Each line of the listing where "first" appears should be reported.
##### INFORMATION SUPPLIED
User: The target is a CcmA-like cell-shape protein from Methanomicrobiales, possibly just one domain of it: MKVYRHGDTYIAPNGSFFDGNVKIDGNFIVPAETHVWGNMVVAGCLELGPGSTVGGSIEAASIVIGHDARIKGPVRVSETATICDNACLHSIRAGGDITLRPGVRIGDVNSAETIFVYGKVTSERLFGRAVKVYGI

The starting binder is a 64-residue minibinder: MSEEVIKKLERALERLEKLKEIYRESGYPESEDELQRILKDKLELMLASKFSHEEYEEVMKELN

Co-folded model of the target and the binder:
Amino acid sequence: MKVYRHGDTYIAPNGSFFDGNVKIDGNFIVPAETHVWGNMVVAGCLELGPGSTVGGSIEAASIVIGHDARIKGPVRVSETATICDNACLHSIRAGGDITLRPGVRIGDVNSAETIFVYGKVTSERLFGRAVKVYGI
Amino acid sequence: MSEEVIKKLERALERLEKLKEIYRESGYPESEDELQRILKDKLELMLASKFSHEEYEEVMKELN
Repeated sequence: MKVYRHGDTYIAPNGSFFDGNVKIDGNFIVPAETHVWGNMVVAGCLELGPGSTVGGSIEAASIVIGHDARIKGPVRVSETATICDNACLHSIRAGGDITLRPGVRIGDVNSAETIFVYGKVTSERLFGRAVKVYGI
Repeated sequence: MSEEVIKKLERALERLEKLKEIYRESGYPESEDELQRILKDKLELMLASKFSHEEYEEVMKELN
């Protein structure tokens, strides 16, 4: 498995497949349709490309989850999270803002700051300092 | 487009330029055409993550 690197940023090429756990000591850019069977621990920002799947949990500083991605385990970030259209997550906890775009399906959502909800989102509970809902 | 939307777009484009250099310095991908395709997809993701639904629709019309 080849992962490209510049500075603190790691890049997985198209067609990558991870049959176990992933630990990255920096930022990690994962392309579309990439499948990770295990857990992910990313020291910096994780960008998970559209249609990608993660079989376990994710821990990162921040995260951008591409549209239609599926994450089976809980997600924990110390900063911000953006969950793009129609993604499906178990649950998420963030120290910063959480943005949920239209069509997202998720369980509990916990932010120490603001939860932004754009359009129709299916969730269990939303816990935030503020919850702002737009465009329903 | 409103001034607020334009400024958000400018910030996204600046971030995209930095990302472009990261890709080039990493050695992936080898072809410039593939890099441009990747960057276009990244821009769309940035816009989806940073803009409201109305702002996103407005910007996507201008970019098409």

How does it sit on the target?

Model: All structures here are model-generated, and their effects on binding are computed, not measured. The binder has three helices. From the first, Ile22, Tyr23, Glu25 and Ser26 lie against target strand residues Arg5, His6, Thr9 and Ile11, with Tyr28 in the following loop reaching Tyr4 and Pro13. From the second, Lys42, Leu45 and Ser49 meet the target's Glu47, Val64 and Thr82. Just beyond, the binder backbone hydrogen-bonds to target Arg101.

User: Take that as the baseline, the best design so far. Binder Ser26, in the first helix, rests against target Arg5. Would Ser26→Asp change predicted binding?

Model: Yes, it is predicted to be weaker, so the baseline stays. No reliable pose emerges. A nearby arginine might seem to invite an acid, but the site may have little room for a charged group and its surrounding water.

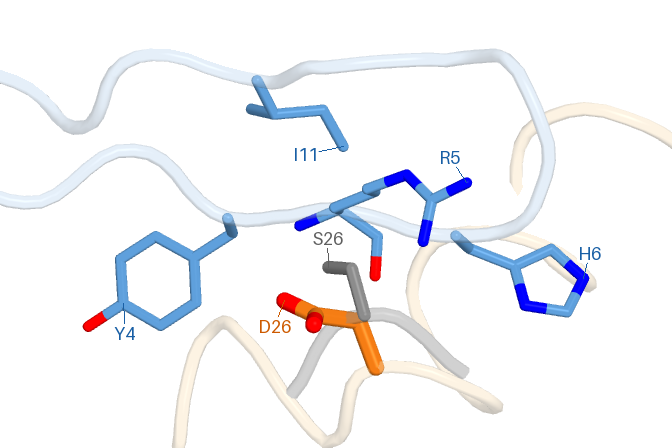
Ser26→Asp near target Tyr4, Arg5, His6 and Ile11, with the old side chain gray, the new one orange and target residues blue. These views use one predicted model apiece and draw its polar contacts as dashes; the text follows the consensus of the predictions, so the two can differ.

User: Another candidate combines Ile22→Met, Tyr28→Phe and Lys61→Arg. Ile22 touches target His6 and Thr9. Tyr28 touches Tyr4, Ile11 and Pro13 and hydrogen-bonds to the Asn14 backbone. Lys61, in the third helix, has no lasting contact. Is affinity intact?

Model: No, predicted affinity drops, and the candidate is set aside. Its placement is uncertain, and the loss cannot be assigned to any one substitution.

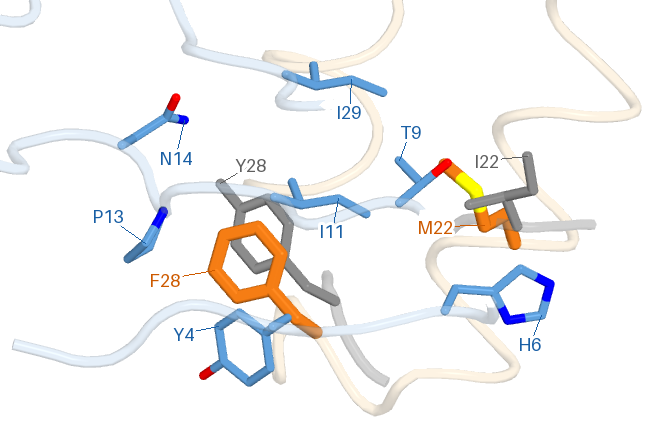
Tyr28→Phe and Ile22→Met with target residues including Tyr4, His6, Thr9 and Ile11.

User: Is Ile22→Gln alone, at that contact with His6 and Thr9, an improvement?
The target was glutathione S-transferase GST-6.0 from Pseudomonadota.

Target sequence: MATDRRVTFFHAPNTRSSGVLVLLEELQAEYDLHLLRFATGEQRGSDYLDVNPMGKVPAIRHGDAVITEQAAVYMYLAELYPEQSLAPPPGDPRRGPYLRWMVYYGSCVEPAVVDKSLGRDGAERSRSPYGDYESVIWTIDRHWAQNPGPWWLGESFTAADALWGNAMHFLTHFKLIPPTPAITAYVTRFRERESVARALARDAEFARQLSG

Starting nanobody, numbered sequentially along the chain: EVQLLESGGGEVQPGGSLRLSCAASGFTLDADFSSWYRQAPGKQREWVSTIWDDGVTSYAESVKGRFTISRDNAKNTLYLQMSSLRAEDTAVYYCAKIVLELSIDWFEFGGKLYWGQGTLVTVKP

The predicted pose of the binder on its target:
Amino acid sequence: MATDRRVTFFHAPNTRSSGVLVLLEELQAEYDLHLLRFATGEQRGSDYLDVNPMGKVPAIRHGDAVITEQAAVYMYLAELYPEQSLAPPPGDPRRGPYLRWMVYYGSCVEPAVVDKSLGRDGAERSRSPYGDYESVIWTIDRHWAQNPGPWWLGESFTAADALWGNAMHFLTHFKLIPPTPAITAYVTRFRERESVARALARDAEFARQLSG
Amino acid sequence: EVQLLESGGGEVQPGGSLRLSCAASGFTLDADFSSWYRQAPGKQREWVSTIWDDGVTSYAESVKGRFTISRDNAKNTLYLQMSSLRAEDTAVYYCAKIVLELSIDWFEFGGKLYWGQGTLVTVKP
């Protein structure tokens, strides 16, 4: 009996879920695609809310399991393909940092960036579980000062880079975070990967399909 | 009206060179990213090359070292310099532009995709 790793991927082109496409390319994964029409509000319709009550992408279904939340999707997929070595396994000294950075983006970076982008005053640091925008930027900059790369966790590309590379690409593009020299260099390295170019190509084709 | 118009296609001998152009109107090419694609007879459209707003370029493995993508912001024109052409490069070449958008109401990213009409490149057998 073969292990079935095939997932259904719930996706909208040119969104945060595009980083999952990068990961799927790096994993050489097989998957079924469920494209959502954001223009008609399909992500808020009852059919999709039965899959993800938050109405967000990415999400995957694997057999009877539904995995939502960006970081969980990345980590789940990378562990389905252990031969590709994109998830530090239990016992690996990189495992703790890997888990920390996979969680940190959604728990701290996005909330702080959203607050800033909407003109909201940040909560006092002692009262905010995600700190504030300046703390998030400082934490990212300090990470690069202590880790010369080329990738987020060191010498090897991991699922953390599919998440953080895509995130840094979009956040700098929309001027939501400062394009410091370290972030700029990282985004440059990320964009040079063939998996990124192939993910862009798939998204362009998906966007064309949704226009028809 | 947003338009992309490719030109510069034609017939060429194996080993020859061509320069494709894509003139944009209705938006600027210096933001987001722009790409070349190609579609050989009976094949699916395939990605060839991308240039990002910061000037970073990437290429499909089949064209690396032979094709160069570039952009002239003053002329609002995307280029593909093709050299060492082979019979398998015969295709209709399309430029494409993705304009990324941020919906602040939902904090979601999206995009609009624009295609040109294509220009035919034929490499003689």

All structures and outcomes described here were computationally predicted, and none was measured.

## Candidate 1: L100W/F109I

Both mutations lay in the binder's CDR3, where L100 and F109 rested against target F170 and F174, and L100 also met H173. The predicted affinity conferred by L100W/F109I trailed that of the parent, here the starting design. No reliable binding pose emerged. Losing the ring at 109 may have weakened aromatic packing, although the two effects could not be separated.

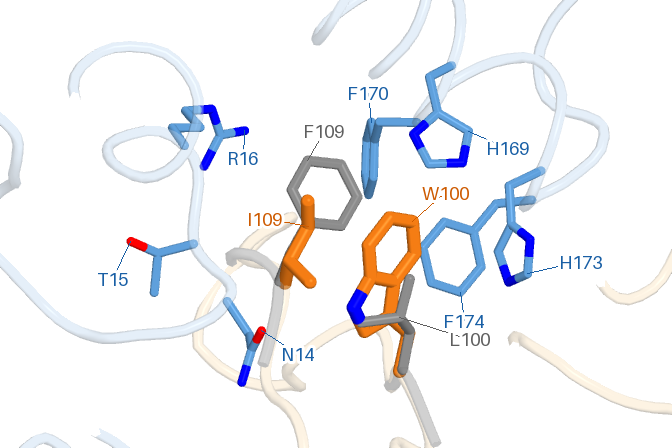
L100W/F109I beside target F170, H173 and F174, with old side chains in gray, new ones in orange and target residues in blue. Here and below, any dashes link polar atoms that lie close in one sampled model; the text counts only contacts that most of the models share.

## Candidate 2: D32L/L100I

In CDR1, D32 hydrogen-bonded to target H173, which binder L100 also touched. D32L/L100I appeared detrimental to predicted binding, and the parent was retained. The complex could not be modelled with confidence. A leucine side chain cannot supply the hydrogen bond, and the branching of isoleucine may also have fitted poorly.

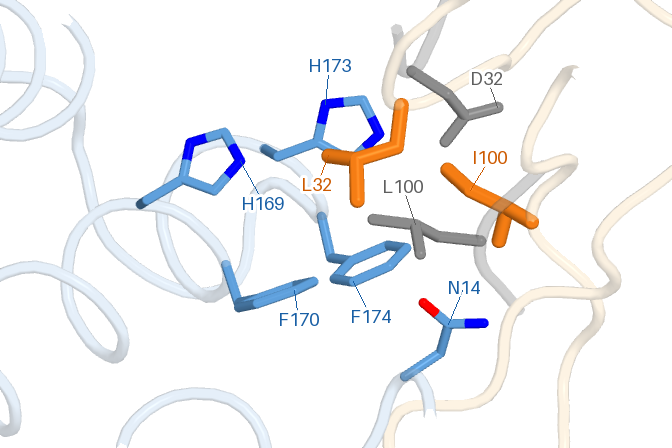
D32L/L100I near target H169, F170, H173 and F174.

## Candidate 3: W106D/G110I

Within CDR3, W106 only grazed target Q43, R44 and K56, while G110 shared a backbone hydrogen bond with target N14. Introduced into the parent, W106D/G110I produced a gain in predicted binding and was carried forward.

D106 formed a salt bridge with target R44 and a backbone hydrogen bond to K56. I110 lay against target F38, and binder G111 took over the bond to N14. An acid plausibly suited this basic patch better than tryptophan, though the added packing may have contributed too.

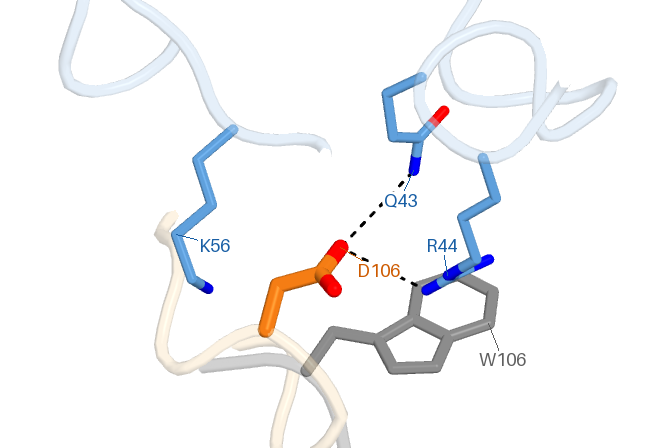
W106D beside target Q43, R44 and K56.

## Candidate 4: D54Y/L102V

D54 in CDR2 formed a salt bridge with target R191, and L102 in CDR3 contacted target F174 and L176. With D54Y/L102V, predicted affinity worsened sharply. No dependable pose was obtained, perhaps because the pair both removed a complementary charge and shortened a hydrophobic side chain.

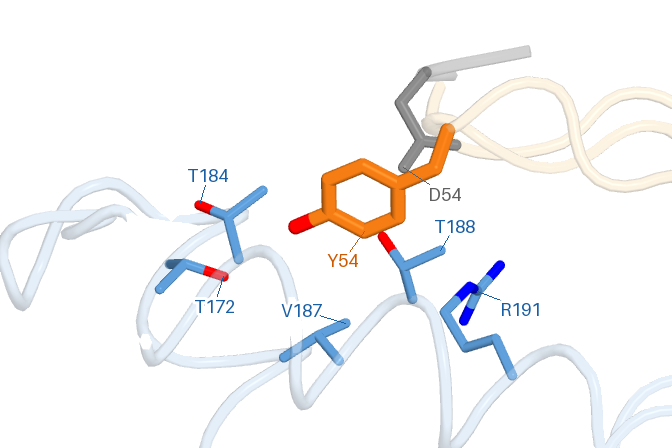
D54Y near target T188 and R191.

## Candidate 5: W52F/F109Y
##########
__YOUR SOLUTION__.
Model: All structures here are model-generated, and their effects on binding are computed, not measured. The binder has three helices. From the first, Ile22, Tyr23, Glu25 and Ser26 lie against target strand residues Arg5, His6, Thr9 and Ile11, with Tyr28 in the following loop reaching Tyr4 and Pro13. From the second, Lys42, Leu45 and Ser49 meet the target's Glu47, Val64 and Thr82. Just beyond, the binder backbone hydrogen-bonds to target Arg101.
User: Take that as the baseline, the best design so far. Binder Ser26, in the first helix, rests against target Arg5. Would Ser26→Asp change predicted binding?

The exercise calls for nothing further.